**REQUIRED ACTION**
Listed below are entries; give the number of lines among them that include "beneficial", and only that number.

[Opening DATA TO EXAMINE section]

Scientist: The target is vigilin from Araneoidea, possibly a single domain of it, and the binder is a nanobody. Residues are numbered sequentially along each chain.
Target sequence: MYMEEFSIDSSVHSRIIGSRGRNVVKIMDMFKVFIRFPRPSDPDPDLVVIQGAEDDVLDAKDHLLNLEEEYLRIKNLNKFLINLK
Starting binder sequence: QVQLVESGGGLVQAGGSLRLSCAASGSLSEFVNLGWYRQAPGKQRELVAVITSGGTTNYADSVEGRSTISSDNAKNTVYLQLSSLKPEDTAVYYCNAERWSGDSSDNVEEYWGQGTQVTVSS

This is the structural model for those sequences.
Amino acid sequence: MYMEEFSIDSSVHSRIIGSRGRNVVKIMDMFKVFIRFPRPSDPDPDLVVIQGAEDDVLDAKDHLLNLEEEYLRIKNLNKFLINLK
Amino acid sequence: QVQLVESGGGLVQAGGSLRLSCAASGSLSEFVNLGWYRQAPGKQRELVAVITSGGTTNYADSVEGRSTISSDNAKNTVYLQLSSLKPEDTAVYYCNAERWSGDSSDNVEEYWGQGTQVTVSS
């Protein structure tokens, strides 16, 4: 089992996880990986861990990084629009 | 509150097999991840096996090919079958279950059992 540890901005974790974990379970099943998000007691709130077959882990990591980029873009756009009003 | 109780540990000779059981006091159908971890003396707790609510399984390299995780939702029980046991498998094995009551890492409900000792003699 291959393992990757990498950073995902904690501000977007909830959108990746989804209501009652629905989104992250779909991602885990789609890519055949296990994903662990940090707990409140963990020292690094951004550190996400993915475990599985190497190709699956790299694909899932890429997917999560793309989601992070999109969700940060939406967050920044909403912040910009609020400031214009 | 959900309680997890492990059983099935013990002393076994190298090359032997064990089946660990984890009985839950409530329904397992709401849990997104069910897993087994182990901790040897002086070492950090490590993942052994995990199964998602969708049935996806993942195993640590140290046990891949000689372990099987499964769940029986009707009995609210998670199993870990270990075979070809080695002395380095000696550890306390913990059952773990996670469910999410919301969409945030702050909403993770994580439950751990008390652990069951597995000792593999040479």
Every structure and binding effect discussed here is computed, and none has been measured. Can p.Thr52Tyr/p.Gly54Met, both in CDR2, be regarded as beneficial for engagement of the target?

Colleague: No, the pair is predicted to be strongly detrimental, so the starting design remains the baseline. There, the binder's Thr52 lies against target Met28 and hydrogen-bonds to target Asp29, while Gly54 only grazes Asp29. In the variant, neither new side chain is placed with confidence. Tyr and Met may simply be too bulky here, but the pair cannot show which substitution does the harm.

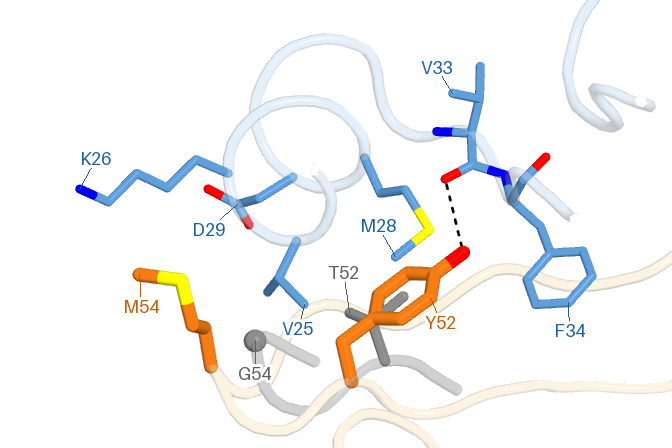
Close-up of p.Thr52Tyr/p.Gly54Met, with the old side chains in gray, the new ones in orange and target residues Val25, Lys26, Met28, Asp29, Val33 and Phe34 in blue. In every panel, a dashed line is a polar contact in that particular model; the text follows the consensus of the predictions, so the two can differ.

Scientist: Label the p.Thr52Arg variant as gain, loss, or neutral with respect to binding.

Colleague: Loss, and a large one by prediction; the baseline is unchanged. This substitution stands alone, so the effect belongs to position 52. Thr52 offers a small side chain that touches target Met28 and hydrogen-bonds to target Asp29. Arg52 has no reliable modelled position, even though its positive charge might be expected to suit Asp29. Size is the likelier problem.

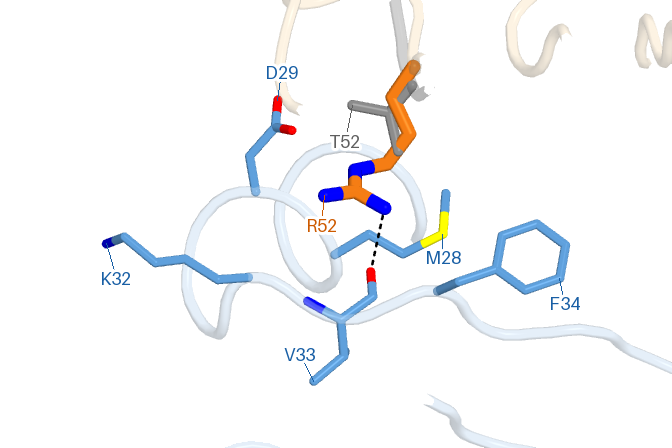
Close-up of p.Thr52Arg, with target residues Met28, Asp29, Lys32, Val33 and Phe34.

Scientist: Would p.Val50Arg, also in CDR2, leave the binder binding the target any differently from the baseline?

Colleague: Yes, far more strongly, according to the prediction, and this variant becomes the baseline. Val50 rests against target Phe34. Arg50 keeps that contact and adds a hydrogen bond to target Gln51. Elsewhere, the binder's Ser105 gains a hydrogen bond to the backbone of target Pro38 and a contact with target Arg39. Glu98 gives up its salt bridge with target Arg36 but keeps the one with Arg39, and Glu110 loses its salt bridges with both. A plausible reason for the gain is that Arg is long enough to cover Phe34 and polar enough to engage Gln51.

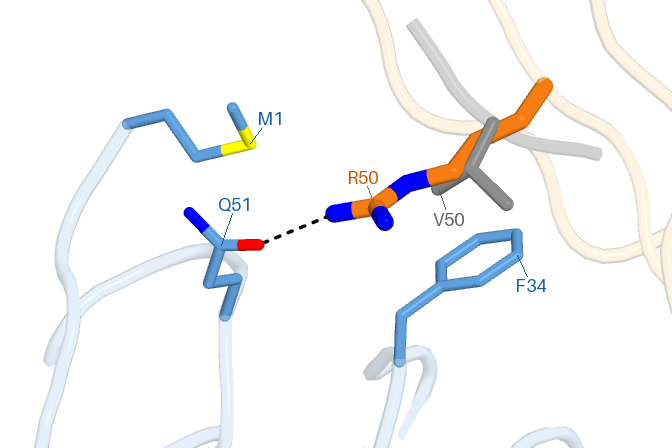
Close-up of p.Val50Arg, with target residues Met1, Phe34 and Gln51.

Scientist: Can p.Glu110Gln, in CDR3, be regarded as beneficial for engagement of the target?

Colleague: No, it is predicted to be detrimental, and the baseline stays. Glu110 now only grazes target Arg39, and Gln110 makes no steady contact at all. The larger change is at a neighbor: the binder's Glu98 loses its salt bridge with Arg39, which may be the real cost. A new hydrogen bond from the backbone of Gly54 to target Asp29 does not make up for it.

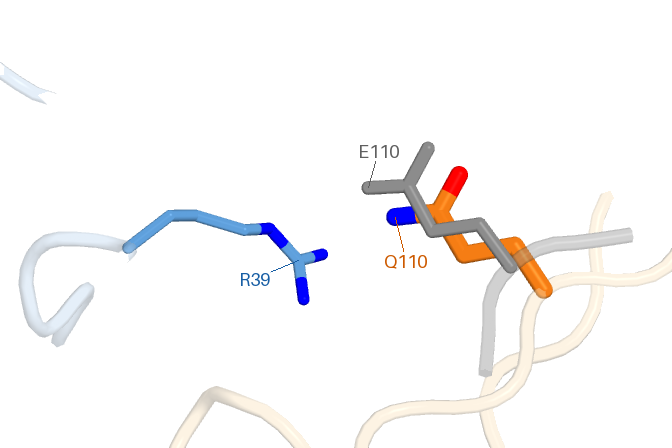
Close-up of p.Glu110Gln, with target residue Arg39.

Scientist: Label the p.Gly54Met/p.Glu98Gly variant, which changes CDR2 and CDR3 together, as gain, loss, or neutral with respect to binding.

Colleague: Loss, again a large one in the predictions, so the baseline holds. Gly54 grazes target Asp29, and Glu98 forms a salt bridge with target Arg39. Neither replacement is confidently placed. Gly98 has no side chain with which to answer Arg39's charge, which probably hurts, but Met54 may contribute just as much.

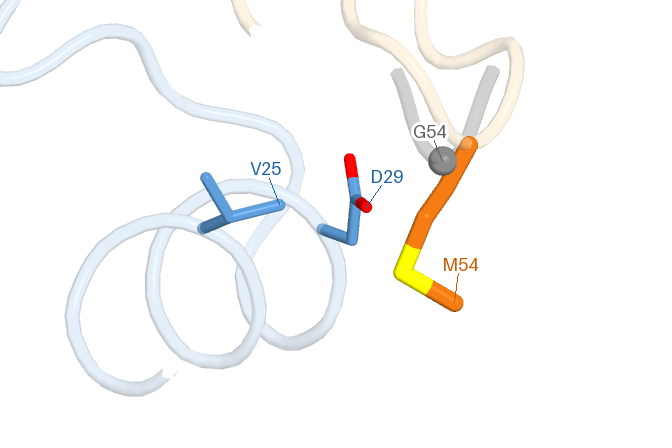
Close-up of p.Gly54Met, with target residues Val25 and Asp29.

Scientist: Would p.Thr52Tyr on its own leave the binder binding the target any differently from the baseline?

[Closing DATA TO EXAMINE section]

**EXPECTED ANSWER**
2